Addressing the crowd, Nigel Farage, leader of the far-right party Reform, now leading UK polls, thought the heatwave – by then hitting more than 150 million people – was a tremendous wheeze.
“I’m amazed to see so many people here. Don’t you know there’s a red warning? We’re in the red zone! Schools have all closed! No one’s going to work! There’s a danger to life!” he said at the start of an on-stage conversation.
He went on to attack both UK Labour and the Conservatives for their support for their climate action policies. “The Tories even wrote net zero into law, and they shouldn’t be forgiven for it, in my opinion,” he said.
Farage’s party rejects the scientific consensus on climate change, as does the emboldened new right across Europe and in Donald Trump’s America. During the ARC conference, which was attended by conservative figures from around the world, including Tony Abbott and Peta Credlin, Scott Morrison and Barnaby Joyce, when climate change was mentioned it was generally as a punchline.
There’s little sign that the terrible death toll will shift the hardening views of conservatives against climate action, even as a new heat wave builds in Europe and another builds in the United States.
Rather than address the link between fossil fuels and the rapidly mounting death toll this week, conservatives blamed progressives for opposing the deployment of air-conditioners.
“It is high time that France rolled out a major air-conditioning equipment plan,” the French far-right leader Marine Le Pen said in post on X. She blamed the French “so-called elites” for leaving ordinary people to suffer in the heat while they enjoyed air-conditioning.
“Hospitals, schools, nursing homes, public transport, etc., are not equipped, even though these places host French people who are particularly vulnerable to the heat.”
The failure of serious debate led one German commentator to lament that like floods, heatwaves are now natural disasters, “with the difference that when there’s flooding, every politician pulls out their rubber boots and speaks affectedly into cameras and microphones. But when it’s hot, [conservative politician] Markus Söder posts a picture of himself at an outdoor pool and says: ‘Swimming helps when it’s hot.’ Seriously?”
Richard Black, the Berlin-based climate analyst and author of the book Denied: The Rise and Fall of Climate Contrarianism, says it’s clear why some leaders would rather engage in a culture war over cooling infrastructure in the face of such an enormous long-predicted catastrophe. “It’s definitely better for the fossil fuel industry, and it’s also better for politicians and think tanks, aka lobby groups, who oppose the clean energy transition. Because we’re not then talking about the energy transition, we’re talking about air-conditioners.”
He doesn’t expect much to change in the near future either. Though conservatives championed climate and environmental protection – with Nixon and Reagan pushing for clean air and marine policy, and Thatcher leading the push for climate action – the emerging hard right sneers at such policy.

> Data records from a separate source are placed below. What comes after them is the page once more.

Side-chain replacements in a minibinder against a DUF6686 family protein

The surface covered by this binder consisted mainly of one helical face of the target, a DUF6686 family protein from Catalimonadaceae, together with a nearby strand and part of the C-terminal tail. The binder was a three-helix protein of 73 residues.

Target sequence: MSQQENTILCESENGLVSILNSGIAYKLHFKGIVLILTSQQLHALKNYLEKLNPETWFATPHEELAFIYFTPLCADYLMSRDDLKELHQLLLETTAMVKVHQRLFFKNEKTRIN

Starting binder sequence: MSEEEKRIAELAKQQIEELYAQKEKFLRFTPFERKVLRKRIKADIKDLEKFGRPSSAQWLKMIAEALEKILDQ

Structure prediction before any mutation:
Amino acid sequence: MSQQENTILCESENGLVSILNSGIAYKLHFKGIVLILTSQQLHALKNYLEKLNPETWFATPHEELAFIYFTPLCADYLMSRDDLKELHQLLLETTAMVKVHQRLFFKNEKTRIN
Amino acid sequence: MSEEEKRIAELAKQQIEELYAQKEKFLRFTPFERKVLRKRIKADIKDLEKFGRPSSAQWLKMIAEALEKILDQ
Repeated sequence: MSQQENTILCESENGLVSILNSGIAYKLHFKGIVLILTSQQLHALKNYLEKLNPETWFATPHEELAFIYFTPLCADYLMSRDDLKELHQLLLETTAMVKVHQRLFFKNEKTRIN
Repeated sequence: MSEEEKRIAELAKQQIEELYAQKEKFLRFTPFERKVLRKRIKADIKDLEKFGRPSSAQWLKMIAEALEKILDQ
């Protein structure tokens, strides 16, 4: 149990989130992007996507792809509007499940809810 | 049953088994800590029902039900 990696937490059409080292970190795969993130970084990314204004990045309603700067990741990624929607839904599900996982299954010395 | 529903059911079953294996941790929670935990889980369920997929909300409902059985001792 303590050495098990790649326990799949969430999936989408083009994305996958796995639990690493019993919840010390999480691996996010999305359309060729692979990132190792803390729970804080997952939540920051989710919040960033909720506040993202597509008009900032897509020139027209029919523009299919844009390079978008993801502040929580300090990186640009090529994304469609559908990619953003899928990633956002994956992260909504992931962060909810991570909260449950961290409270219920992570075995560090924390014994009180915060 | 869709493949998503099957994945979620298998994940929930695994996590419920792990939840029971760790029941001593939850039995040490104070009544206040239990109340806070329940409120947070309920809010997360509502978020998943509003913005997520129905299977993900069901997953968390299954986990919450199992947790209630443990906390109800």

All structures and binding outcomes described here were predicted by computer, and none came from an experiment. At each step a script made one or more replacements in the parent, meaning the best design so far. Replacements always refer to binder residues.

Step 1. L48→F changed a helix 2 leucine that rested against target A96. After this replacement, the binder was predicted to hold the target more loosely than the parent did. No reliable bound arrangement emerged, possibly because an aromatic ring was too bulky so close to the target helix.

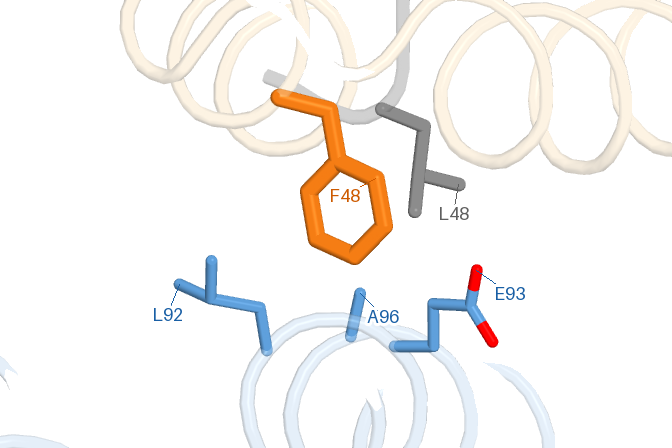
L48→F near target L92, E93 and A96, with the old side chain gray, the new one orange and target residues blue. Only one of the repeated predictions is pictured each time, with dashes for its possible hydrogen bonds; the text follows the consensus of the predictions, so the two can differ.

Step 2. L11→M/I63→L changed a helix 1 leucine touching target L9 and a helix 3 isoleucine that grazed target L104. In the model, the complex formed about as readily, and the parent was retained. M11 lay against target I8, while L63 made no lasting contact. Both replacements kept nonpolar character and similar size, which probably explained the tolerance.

With no pressure from their opponents to act, progressive leaders have been allowed to backslide in their ambition.
On the last day of the Alliance for Responsible Citizenship conference, Abbott ended his speech, a criticism of black armband history, with the words, “We call this ARC. There was another ark, a biblical one that saved humanity, and maybe that’s our challenge too.”
Outside, a small group of Christian protesters waited in the heat, one holding a banner with a quote from Pope Francis emblazoned upon it: “Listen to the Cry of the Earth and the Cry of the Poor – Protect Our Common Home.”